Domestic team information
- 1897/98: Auckland
- Source: CricInfo, 25 June 2016

= Basil Totman =

New Zealand cricketer

Basil Totman (1874 - 2 March 1953) was an English-born New Zealand cricketer. He played one first-class match for Auckland during the 1897–98 season.

Totman was born at Finchingfield in the English county of Essex in 1874. His family migrated to New Zealand, arriving at Auckland on the barque Lutterworth in January 1884. He played club cricket for Parnell Cricket Club in the city and was considered "well-known" as a club cricketer. He led the club's batting averages in 1996–7 and towards the end of the following season was described by the Auckland Star as a "promising young cricketer" and as "a promising Auckland bat" by the New Zealand Herald.

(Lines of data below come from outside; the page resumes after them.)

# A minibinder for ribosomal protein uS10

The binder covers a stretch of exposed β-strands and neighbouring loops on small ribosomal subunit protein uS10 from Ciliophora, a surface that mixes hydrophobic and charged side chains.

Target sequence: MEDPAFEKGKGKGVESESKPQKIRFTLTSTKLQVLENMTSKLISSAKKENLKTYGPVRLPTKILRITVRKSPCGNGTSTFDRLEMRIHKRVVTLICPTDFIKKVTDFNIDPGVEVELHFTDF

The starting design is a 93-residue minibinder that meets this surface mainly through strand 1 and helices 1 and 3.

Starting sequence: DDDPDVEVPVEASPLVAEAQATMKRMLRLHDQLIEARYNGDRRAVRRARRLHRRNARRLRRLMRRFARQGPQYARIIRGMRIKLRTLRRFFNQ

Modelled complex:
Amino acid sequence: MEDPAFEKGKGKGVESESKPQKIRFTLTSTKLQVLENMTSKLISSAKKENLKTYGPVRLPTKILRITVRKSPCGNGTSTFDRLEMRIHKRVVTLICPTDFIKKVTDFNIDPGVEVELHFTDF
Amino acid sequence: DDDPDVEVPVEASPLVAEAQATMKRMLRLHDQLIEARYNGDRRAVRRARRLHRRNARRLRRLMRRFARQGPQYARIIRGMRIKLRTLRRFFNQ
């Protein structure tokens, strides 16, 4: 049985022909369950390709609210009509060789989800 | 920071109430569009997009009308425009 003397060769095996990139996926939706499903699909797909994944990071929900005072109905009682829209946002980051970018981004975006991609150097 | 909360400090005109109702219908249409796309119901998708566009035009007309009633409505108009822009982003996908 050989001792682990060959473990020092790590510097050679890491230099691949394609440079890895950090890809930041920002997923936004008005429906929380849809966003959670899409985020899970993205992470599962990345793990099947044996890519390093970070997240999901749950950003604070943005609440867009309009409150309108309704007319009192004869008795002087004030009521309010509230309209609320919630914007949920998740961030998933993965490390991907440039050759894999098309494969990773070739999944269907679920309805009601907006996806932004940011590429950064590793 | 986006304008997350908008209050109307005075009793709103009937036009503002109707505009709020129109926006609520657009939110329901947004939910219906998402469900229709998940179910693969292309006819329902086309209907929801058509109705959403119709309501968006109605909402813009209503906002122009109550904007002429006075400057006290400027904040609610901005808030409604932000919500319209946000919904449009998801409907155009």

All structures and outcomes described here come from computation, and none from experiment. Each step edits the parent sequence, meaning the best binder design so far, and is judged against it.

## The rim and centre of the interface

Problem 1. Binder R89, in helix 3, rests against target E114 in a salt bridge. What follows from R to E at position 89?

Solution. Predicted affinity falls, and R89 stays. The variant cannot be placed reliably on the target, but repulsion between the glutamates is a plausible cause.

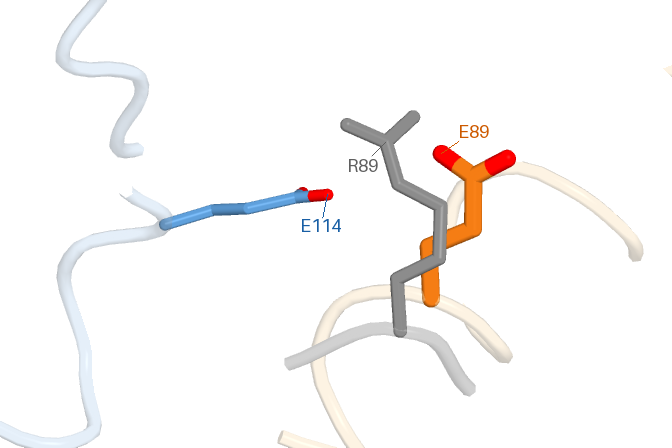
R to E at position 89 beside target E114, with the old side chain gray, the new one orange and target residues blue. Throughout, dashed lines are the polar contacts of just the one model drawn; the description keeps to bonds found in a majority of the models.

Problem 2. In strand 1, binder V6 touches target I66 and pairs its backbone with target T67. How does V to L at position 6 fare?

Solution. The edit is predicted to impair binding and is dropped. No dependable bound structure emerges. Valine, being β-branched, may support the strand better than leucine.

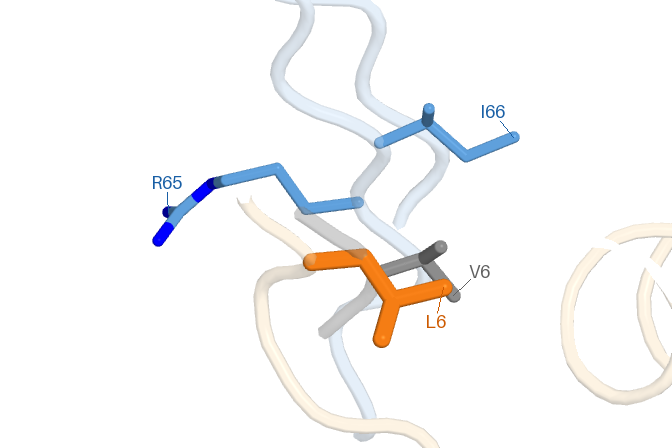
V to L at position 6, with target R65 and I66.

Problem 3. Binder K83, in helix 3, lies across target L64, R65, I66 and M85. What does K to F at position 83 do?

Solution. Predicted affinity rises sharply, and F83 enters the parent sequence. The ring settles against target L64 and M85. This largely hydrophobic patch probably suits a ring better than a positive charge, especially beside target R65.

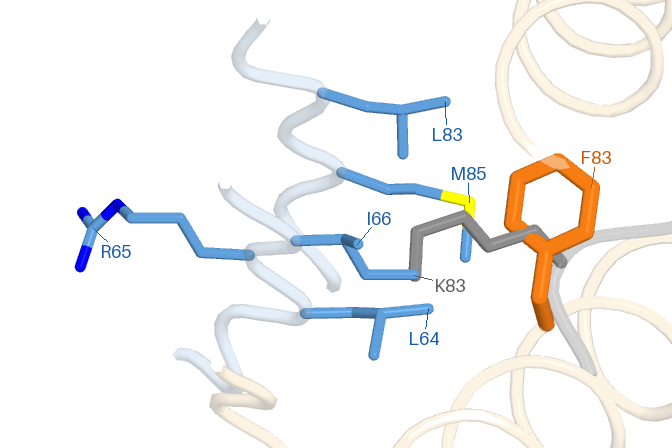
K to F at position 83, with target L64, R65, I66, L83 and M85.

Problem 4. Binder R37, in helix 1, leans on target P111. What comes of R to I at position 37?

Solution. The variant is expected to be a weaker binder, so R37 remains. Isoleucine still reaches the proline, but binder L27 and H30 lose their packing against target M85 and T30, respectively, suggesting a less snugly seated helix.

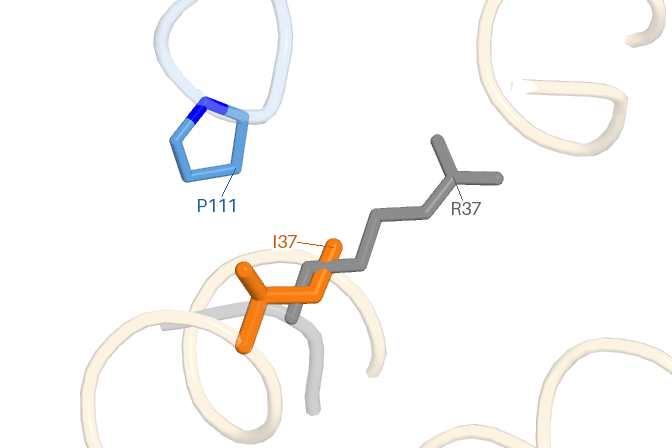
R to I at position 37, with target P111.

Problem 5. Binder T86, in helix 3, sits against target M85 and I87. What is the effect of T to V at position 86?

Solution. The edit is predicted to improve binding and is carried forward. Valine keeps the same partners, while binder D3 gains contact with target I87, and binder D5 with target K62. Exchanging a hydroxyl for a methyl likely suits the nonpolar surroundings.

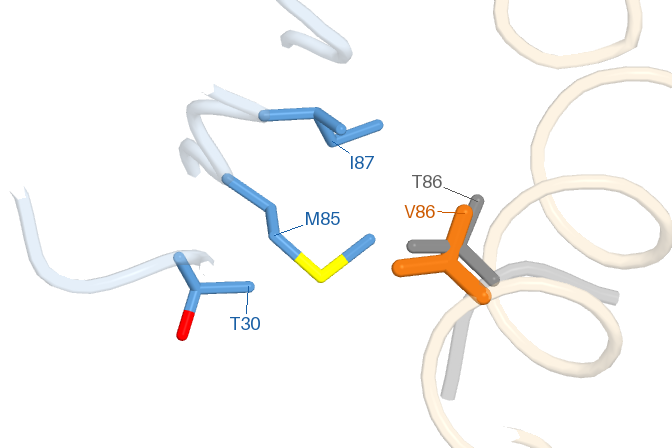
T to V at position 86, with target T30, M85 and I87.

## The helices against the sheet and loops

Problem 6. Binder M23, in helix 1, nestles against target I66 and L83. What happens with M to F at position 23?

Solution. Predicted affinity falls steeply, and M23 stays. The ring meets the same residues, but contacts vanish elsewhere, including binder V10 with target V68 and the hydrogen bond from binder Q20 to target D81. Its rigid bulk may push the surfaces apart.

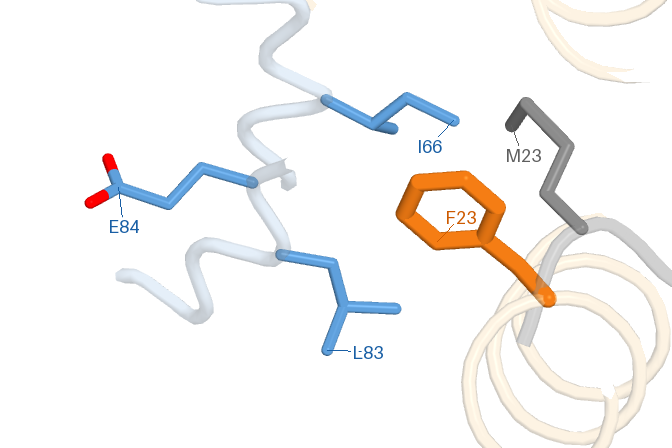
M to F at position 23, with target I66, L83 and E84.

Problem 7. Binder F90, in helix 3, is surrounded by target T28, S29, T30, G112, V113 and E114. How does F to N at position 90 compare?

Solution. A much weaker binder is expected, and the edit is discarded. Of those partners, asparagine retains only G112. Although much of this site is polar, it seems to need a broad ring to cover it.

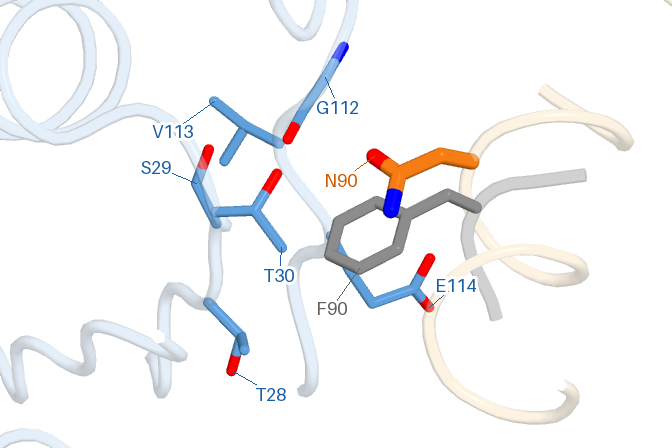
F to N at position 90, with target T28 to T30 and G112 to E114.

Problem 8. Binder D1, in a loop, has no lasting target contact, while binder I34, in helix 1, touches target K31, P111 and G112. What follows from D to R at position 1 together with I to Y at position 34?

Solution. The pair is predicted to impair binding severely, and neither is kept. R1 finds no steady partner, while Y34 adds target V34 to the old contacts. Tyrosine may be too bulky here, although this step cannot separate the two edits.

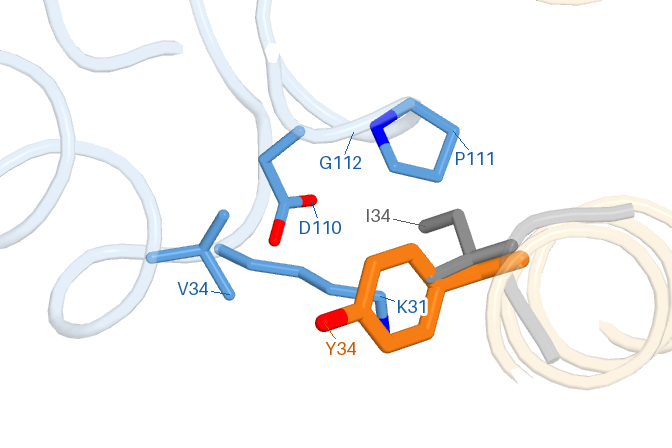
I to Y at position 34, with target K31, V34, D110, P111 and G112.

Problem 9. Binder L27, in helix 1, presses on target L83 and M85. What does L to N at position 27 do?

He made his only first-class appearance for Auckland during March 1898, opening the batting for the representative team against Hawke's Bay, although Trotman only made scores of two and one in his two innings. His fielding was described as "patchy" and his debut described as one which "did not come off at all". The following season he spent time in Christchurch, playing for the Lancaster Park club where he scored "well", before returning to spend time training in England in 1899.

Totman married Hattie Whitehead in 1905. In 1909 he became the owner of a boot and shoe shop in Hamilton and was active in flower show circles. He died at Auckland in March 1953.